The power to go super sonic speed as long as you are tripping

the power to be in minecraft but as a pig near someones house

The power to.... OMG a fish :D wait... what was i talking about?

The power to watch Netflix instead of writing a thesis paper.

the ability to invent cheese and toast

The ability to perfectly recall the and only the third digit in a series of numbers.

The ability to teleport but you poop your pants whenever you do it even if your not wearing pants

The power to hear what is happening to objects (such as a bed).

The power to produce fingernails at will that people can eat.

The power to eat food, but as you eat the food you turn into a giant green monster and have to terrorize Japan for the rest of your life.
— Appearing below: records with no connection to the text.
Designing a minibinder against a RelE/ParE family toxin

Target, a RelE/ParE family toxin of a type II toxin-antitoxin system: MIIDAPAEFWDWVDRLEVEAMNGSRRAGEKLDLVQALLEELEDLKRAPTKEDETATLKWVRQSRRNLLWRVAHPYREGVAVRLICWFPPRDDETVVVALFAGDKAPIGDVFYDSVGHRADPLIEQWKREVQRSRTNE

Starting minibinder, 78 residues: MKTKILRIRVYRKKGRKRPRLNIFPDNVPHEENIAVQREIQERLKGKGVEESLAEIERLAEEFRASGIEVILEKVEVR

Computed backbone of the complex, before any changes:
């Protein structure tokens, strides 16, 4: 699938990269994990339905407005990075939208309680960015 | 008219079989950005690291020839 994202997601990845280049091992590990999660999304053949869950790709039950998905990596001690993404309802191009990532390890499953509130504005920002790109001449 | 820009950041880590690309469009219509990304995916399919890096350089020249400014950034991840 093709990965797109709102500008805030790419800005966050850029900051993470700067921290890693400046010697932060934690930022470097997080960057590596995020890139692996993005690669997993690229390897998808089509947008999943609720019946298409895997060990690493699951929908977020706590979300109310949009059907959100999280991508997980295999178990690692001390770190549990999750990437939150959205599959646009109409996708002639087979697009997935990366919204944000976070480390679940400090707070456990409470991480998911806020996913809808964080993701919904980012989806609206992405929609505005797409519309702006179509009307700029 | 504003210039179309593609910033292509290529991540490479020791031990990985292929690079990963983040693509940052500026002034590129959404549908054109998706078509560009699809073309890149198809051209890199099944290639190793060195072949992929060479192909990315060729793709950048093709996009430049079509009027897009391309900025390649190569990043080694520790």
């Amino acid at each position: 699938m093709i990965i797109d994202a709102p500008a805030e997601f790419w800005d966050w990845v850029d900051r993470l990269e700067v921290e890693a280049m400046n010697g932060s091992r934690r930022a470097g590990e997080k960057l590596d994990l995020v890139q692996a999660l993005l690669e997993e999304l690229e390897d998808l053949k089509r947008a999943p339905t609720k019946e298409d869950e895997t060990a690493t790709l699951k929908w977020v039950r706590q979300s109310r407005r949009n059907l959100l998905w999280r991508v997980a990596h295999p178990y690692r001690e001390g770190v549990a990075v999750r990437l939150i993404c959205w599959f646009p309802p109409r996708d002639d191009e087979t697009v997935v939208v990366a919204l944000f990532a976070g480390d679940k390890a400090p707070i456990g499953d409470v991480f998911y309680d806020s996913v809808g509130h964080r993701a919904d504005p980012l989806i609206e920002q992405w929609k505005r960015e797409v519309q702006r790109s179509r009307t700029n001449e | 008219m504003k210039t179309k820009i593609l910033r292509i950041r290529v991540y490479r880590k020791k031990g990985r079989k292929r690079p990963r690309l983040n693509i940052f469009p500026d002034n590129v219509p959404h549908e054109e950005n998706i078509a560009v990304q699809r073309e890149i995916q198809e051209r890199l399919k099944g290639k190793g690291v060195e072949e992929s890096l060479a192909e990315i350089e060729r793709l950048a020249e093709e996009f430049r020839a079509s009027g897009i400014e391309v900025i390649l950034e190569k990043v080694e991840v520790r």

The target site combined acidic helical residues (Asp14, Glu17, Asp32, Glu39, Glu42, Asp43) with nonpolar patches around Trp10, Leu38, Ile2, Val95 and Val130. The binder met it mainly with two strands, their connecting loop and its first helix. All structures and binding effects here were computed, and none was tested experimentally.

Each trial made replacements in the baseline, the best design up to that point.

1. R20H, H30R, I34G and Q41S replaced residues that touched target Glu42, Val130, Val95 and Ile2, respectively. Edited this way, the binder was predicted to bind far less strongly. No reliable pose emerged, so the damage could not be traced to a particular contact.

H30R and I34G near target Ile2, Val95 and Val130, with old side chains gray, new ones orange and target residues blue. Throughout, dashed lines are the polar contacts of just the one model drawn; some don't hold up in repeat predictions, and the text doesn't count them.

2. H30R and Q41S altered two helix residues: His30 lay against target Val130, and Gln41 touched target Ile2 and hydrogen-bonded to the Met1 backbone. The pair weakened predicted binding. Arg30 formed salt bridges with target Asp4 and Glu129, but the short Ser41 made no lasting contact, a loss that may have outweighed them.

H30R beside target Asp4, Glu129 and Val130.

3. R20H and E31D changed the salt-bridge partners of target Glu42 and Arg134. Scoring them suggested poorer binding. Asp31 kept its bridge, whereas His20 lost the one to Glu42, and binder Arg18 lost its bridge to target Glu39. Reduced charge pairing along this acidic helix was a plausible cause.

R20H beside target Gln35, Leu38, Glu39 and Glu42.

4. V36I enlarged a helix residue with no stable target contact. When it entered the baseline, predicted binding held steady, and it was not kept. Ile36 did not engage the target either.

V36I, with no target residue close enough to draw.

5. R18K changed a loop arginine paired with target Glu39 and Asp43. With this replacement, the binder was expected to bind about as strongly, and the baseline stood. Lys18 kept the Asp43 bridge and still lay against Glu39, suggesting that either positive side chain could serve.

As a result of you terrorizing Japan, McDonald's comes out with monster toys and Universal does a chi...ldren's movie about how monsters can be cute cuddly creatures in order to calm down those who are having nightmares at night because of your horrific actions in Japan. While in Japan though a mad scientist creates a unmosterification ray gun that heals you. Then you decide you have to go on an all liquid diet so over the course of many years you become impervious to drowning, in that time you also develop the ability to speak with sea animals with a sonar type ability. Thus rendering you as Aquaman the most useless superhero ever.

the most pointless super power is being able to create ugly chicks

The power to have all sensory input interpreted as pain

the power to get in the van

The power to deep throat a giraffe!

The power to be the only homosexual in a house of 5 other people who are there for sex.

The power to jump faster.

Astral Projection. Distance: .3mm

the abilty to come back to life, but in a black hole.

The power to to think there are images in the clouds.

The ability to teleport 0.00000000000000007 seconds in the past

the power to convince girls to have sex with you, but you don't have a cock

The ability to make slightly off colored flags of any country that can not be used in combat.

The ability to perpetually masturbate.

The power to kill yourself.

Pointless Super Powers

A pointless super power is a supernatural ability that has no practical value. The humor is in the fact that you would be better of without that special ability. Enjoy this funny collection of pointless superpowers and write you own!